[Extracted entries Boundary: Start]

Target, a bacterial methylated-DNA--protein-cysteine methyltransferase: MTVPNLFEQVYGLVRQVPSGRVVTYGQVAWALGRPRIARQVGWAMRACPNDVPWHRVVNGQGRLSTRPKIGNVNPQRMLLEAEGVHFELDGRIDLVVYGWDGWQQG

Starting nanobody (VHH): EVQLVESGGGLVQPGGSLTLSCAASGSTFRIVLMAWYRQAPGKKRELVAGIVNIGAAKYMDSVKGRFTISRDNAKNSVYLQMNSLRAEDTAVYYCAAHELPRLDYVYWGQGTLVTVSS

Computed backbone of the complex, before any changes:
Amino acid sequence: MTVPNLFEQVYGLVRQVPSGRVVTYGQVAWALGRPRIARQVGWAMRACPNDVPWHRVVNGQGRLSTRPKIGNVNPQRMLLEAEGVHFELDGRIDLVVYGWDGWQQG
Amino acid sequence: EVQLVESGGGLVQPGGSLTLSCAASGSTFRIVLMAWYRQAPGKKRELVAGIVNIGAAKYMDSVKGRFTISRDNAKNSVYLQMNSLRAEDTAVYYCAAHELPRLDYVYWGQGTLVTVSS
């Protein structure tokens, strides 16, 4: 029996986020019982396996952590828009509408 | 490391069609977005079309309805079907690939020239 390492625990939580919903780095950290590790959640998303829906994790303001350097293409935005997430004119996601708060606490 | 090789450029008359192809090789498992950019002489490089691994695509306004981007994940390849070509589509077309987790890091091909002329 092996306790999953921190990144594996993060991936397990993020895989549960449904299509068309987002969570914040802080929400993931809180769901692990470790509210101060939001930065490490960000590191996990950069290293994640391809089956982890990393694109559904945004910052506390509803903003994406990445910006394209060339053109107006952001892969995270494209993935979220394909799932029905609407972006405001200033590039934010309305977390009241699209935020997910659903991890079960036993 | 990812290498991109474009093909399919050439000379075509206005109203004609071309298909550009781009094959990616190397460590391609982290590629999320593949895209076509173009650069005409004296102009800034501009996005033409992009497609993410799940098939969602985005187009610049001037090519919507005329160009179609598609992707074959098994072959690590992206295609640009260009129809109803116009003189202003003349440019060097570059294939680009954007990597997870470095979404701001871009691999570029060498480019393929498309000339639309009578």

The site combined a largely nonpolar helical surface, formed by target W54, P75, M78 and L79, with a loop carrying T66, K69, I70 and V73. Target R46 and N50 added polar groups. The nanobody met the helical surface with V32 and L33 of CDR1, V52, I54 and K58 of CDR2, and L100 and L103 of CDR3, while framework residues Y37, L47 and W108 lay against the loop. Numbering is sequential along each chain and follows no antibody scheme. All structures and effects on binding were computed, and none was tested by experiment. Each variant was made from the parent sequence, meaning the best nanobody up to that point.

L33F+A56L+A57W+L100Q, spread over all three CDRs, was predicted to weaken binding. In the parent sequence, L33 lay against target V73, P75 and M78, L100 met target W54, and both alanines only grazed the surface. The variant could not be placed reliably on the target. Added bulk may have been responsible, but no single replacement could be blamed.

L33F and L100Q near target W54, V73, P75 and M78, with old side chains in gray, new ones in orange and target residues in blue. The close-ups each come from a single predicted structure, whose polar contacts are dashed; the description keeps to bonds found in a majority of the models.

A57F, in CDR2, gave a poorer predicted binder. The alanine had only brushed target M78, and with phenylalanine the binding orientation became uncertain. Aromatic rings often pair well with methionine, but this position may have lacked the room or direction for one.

[Extracted entries Boundary: End]
[Extracted entries Boundary: Start]

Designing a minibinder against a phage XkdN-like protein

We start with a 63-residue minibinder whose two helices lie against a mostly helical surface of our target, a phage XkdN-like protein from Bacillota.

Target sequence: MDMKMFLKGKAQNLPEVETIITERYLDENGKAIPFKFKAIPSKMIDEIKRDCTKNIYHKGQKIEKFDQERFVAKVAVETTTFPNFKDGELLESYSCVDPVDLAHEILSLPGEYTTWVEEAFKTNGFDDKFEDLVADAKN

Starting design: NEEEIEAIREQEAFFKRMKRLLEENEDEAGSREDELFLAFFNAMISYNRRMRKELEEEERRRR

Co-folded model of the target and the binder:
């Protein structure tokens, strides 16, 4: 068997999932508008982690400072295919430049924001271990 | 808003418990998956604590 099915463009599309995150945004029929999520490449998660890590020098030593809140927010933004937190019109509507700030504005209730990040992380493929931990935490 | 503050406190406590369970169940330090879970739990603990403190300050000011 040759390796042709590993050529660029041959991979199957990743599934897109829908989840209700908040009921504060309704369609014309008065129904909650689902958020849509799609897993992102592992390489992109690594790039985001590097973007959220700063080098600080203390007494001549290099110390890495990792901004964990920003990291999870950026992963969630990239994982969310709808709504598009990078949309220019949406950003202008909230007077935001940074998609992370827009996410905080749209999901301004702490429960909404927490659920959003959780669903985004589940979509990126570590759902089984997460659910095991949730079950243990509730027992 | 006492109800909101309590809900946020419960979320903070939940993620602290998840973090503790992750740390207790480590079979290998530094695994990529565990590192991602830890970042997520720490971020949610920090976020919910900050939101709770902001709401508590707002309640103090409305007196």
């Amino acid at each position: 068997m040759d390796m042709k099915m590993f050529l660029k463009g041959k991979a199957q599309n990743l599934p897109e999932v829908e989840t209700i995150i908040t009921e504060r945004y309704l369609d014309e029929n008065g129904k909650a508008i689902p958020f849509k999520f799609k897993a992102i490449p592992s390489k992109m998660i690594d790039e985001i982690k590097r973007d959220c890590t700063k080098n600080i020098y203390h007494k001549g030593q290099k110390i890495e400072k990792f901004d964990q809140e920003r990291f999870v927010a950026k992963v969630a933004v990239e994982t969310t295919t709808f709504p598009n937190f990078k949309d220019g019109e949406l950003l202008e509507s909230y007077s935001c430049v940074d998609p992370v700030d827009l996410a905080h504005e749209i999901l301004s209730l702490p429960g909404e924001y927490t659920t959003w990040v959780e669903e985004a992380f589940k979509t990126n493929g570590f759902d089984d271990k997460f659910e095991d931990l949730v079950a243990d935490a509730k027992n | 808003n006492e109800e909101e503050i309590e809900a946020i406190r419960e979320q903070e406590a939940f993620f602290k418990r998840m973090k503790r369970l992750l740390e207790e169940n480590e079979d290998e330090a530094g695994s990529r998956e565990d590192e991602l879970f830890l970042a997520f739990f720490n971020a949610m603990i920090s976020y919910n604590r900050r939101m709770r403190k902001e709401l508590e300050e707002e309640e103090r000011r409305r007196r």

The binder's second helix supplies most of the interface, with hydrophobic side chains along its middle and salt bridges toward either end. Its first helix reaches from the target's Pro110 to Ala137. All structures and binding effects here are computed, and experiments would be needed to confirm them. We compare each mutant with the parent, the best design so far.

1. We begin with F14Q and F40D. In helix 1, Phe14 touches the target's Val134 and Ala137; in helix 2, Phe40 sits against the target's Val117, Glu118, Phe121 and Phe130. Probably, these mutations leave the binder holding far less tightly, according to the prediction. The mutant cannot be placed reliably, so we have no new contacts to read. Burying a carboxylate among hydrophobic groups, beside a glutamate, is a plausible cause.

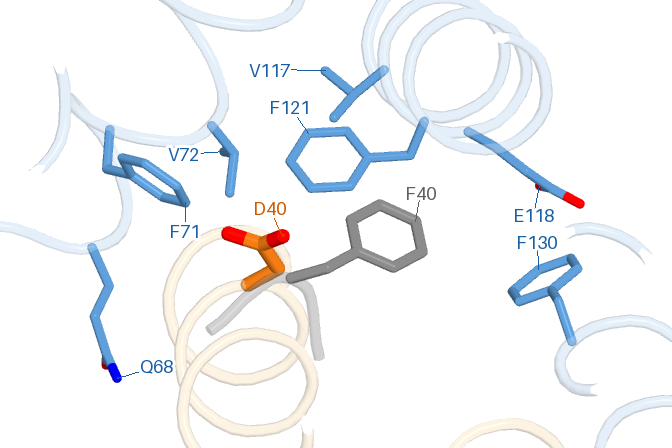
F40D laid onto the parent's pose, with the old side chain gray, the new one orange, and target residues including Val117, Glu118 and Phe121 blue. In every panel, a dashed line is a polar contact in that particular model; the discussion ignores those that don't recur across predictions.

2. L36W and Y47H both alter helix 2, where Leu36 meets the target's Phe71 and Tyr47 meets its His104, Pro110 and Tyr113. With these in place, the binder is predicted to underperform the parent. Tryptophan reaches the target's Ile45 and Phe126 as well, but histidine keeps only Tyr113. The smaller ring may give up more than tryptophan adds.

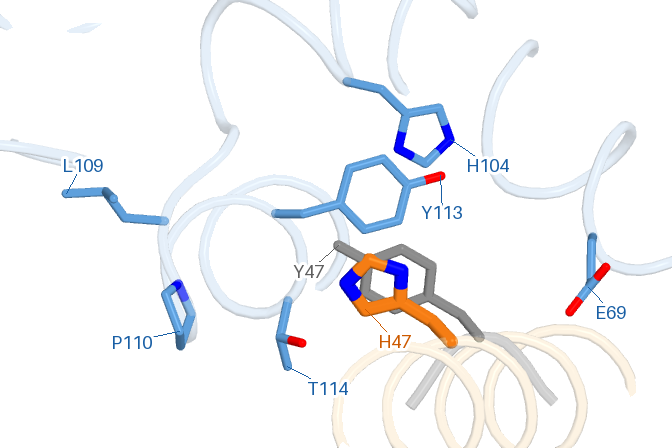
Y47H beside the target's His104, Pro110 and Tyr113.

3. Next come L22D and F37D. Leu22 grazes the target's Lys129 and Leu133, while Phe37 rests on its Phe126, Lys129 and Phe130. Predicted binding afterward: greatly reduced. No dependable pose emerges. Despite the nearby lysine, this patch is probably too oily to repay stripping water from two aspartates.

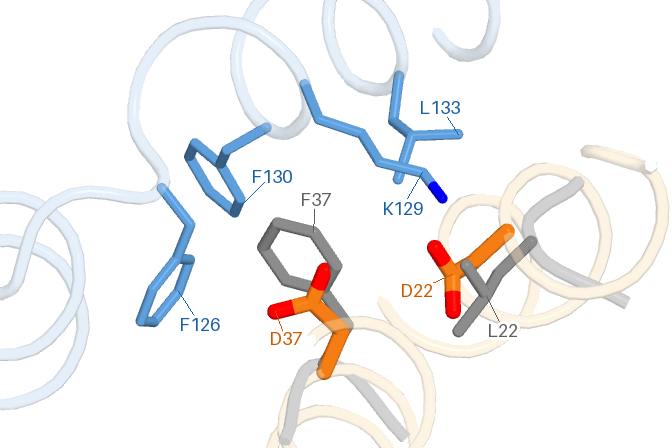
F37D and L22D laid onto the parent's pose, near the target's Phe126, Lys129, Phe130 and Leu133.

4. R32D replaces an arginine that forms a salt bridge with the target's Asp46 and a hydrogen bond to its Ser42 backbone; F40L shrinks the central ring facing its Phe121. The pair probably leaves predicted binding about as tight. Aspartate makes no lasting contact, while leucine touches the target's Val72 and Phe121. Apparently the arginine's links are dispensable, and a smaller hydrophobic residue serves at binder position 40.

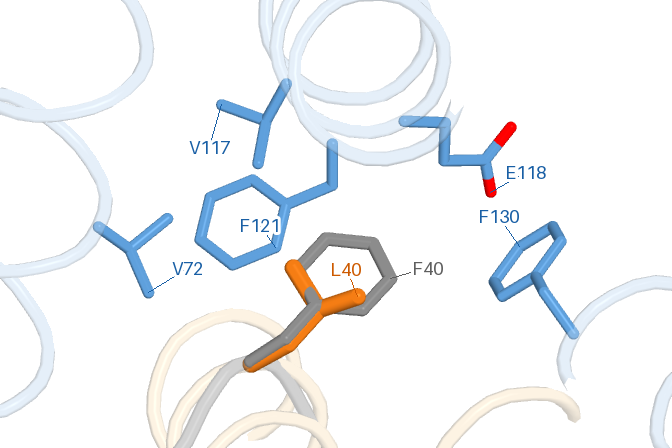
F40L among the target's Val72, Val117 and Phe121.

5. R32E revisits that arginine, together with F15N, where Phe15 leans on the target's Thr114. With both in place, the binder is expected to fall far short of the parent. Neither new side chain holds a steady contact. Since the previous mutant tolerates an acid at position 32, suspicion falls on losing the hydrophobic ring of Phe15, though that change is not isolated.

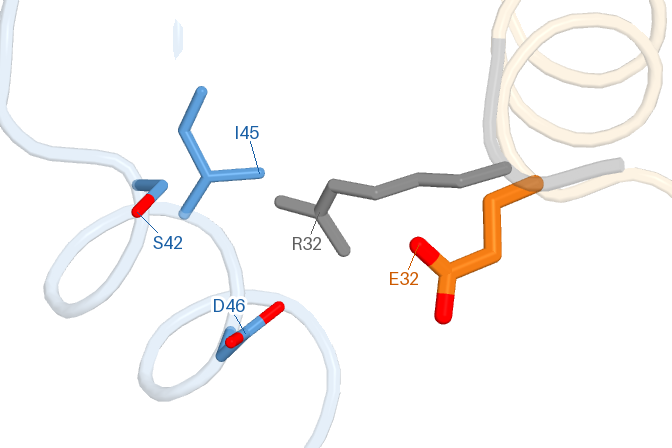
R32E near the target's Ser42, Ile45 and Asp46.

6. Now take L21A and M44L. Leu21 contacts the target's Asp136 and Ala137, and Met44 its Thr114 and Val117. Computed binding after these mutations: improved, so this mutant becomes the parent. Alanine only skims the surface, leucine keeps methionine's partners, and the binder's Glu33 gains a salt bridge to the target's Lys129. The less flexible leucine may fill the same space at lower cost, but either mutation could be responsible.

[Extracted entries Boundary: End]
[Extracted entries Boundary: Start]

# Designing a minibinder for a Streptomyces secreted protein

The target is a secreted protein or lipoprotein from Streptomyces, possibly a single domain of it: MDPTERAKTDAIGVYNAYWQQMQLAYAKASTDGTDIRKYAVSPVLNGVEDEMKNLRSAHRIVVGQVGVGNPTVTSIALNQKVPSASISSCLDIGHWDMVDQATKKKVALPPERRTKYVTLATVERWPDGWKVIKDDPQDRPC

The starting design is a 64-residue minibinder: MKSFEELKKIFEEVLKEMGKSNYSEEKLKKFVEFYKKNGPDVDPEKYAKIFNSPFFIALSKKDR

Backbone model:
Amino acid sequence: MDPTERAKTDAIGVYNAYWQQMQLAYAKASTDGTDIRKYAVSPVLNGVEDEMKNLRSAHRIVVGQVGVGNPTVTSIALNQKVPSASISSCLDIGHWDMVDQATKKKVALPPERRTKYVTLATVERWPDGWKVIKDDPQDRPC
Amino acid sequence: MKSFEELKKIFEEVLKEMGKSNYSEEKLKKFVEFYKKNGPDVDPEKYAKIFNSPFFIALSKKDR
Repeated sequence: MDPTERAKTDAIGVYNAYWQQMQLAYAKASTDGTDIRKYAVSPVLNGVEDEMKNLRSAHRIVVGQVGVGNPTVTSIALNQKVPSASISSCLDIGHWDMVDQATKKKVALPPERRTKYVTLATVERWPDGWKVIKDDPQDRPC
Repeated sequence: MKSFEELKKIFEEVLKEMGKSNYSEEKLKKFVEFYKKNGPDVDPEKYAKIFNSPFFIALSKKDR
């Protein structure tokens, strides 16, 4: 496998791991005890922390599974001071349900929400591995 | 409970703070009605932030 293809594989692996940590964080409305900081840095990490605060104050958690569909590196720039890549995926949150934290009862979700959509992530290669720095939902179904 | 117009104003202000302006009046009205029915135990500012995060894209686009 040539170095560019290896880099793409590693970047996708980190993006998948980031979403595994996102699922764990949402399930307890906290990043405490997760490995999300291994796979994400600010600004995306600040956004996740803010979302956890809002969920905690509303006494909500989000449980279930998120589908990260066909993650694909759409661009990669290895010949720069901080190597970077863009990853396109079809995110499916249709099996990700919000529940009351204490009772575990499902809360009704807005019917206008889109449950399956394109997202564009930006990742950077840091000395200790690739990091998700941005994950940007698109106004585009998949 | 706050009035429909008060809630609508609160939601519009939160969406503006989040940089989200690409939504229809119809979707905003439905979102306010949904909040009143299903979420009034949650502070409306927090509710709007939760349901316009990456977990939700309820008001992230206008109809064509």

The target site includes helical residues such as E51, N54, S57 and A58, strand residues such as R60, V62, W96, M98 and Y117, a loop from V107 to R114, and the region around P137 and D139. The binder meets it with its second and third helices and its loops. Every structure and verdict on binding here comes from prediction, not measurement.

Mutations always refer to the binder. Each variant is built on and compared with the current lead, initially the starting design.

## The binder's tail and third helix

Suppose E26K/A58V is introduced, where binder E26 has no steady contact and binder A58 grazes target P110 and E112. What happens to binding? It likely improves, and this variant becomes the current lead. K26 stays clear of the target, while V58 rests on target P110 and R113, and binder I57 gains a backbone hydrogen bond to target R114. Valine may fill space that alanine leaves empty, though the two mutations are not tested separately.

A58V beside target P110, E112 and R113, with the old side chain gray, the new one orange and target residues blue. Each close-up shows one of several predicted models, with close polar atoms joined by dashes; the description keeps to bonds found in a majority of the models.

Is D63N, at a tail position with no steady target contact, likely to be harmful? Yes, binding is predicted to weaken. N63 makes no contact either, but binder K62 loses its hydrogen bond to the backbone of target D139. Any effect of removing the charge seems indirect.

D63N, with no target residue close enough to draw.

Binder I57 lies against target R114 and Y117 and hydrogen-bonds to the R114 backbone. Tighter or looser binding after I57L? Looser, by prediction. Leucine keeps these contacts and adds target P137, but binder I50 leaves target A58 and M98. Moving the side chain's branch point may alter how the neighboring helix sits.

[Extracted entries Boundary: End]

Task to carry out | Return every line above that contains the word "Streptomyces".

Answer box |
# Designing a minibinder for a Streptomyces secreted protein
The target is a secreted protein or lipoprotein from Streptomyces, possibly a single domain of it: MDPTERAKTDAIGVYNAYWQQMQLAYAKASTDGTDIRKYAVSPVLNGVEDEMKNLRSAHRIVVGQVGVGNPTVTSIALNQKVPSASISSCLDIGHWDMVDQATKKKVALPPERRTKYVTLATVERWPDGWKVIKDDPQDRPC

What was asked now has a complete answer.